Zielvereinbarungen sind in der Regel verbunden mit Leistungsanreizen in Entgeltform. Als Zielvereinbarung versteht man Abreden zwischen Arbeitnehmer und Arbeitgeber, die darauf gerichtet sind, ein bestimmtes Leistungsziel innerhalb eines bestimmten Zeitraums zu erreichen. Bei dem entsprechenden Bonus für den Arbeitnehmer handelt es sich um eine arbeitsleistungsbezogene Sonderzahlung, die reinen Entgeltcharakter hat.
Grundsätzlich gilt im Rahmen solcher Vereinbarungen im Hinblick auf die Art des Ziels sowie die Gewichtung einzelner Ziele die Vertragsfreiheit. Eine Grenze stellt jedoch die Sittenwidrigkeit dar. Sittenwidrigkeit, so wird vertreten, liegt ab einer Überschreitung der Gesamtvergütung um 30 Prozent vor. In Arbeitsverträgen finden sich zudem oftmals Klauseln zu Stichtagen und Rückzahlung.
Eine Stichtagsklausel besagt, dass die entsprechende Zahlung nur dann erfolgt, wenn zu einem gewissen Stichtag das Arbeitsverhältnis noch besteht. Die Rückzahlungsklausel dagegen bestimmt, dass eine Pflicht zur Rückzahlung besteht, sofern das Arbeitsverhältnis vor einem bestimmten Zeitpunkt endet. Unwirksam ist dagegen ein Freiwilligkeitsvorbehalt im Hinblick auf Vergütungen bei Zielvereinbarungen.

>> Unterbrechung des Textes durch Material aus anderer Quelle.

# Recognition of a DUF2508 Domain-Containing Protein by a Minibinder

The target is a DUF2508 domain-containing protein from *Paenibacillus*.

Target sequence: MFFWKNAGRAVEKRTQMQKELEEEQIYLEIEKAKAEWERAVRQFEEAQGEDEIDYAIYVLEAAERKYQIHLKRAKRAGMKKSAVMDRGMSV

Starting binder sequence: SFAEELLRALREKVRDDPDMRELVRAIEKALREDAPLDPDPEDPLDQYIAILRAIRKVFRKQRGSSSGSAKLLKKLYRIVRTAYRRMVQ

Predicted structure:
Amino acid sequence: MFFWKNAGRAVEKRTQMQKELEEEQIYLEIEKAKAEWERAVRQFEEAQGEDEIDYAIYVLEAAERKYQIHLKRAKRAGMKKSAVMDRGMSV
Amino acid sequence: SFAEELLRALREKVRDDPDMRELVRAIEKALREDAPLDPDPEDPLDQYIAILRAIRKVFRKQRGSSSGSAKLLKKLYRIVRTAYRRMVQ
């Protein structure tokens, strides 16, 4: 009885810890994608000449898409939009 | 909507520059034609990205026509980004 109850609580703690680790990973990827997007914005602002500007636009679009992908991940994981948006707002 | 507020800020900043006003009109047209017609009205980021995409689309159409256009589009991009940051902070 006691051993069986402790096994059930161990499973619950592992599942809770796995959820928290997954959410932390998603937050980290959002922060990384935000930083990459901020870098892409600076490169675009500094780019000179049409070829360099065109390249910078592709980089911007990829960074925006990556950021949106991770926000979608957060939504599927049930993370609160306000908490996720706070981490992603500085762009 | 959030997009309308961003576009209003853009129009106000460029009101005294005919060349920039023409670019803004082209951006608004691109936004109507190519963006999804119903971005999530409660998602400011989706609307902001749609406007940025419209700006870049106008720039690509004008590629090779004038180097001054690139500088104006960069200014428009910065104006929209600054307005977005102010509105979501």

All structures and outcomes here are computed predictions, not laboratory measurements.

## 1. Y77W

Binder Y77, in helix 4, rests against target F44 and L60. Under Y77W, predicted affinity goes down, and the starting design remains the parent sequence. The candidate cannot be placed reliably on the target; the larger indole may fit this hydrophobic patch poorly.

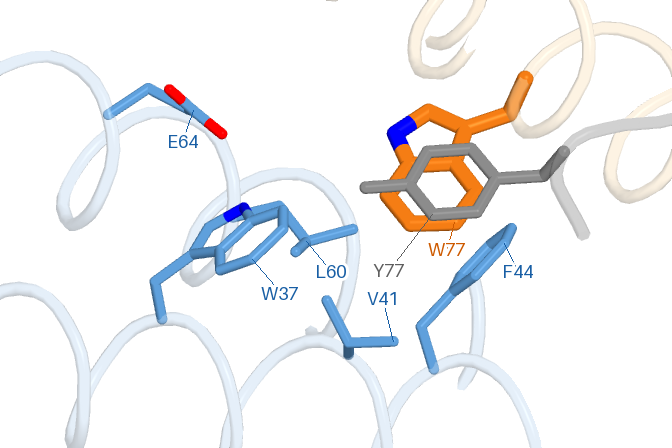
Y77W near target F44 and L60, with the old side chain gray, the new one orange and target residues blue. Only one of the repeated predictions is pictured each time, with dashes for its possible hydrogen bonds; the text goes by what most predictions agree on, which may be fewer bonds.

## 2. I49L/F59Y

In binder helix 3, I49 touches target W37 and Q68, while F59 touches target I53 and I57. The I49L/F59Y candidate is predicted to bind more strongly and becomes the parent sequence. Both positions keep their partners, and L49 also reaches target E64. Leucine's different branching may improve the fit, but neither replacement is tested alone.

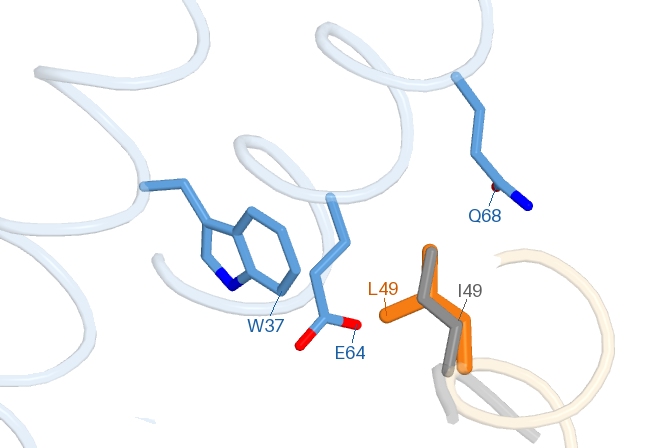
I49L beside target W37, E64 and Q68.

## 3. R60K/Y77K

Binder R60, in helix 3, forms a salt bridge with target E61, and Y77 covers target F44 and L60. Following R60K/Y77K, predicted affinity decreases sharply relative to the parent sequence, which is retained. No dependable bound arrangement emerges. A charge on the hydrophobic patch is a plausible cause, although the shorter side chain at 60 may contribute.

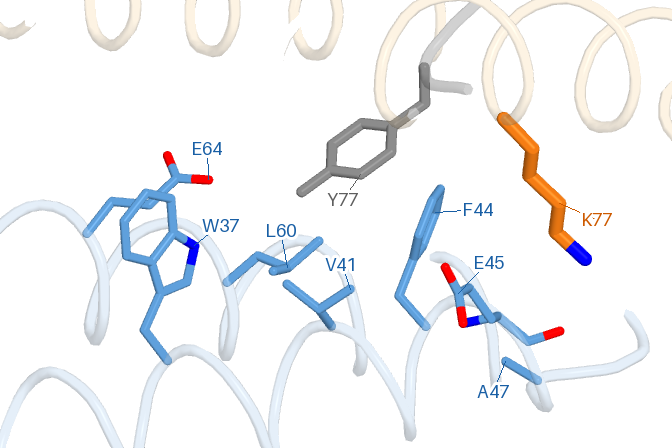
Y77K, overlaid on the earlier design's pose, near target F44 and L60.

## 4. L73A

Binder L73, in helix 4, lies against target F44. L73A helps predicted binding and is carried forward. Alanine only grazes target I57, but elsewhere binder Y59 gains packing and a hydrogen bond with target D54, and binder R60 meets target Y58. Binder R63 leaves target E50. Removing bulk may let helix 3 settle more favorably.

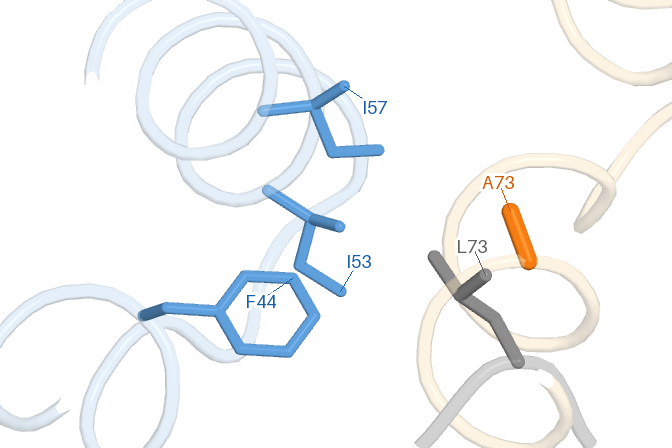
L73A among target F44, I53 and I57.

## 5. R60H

Möglich ist die Vereinbarung eines Widerrufsvorbehalts zwischen Arbeitnehmer und Arbeitgeber, sofern
– der widerrufliche Teil klar bestimmt ist,
– der widerrufliche Teil höchstens 25 Prozent der Gesamtvergütung umfasst und
– die Widerrufsgründe klar benannt sind.
Die einseitige Festlegung oder die Einigung über Ziele, aber auch die Festlegung der Kriterien und Regelungen zu ihrer Gewichtung unterliegen der Mitbestimmung durch den Betriebsrat, wenn Zielvereinbarungen im Zusammenhang mit Bonussystemen stehen.